Stored items:
▬▬▬▬▬▬

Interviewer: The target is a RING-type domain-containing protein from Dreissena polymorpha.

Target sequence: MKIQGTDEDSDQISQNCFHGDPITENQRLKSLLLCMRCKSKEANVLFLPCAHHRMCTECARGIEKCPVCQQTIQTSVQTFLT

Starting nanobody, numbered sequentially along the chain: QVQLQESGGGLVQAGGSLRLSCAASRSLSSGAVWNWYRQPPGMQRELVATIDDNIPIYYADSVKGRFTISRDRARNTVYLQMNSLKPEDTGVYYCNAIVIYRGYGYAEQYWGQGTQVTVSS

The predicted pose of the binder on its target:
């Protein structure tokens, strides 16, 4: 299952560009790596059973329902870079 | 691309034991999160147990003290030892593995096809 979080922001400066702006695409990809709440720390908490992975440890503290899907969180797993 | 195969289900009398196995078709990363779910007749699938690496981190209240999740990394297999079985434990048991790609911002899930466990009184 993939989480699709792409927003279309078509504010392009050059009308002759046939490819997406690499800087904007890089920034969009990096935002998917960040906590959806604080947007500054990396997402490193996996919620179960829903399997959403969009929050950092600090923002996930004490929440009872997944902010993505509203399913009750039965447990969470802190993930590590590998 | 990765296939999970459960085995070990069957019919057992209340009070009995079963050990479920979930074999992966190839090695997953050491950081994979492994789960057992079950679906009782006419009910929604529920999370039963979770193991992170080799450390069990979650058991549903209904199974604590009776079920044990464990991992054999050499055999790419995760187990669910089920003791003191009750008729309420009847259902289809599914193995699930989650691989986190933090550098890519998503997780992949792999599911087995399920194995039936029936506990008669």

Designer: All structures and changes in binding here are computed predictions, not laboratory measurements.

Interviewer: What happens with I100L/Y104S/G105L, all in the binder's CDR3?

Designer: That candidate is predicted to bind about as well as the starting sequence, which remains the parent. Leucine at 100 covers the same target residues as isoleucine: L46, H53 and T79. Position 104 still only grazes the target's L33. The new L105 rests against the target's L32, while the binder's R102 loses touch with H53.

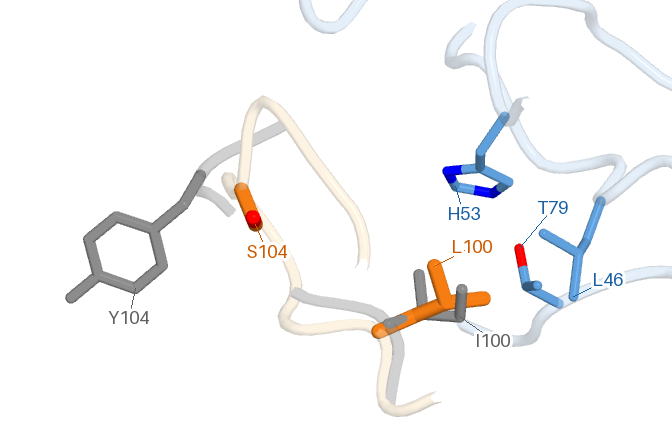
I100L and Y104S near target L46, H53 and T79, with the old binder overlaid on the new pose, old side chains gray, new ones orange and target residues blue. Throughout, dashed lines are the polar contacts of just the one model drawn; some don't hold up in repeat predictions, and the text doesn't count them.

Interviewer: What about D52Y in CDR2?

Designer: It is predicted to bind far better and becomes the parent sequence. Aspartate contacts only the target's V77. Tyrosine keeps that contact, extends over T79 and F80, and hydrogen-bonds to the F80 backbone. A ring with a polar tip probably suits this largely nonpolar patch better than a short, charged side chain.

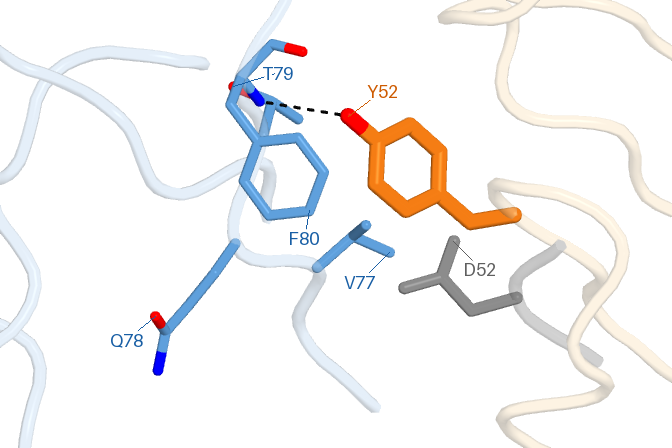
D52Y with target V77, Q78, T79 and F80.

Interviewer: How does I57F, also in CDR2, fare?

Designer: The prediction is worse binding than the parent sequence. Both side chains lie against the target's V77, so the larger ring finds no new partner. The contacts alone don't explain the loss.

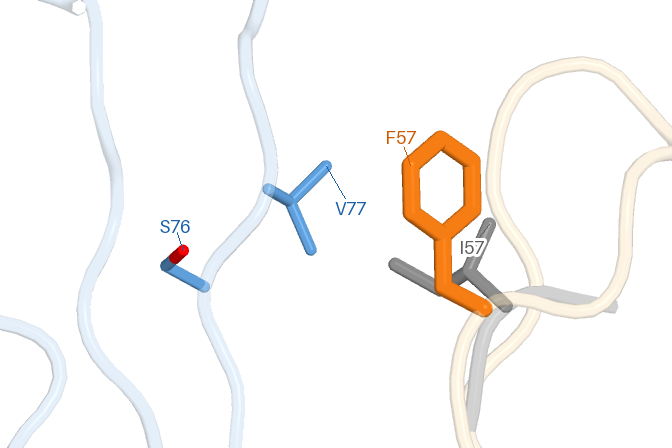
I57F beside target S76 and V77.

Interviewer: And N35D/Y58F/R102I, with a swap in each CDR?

▬▬▬▬▬▬

> **What is expected**: Keeping every character as it is, restate the lines above that run from the line with "I100L and Y104S" through the line with "Interviewer: What about D52Y in CDR2?", both included, and nothing else.

> **Response to the task**:
I100L and Y104S near target L46, H53 and T79, with the old binder overlaid on the new pose, old side chains gray, new ones orange and target residues blue. Throughout, dashed lines are the polar contacts of just the one model drawn; some don't hold up in repeat predictions, and the text doesn't count them.

Interviewer: What about D52Y in CDR2?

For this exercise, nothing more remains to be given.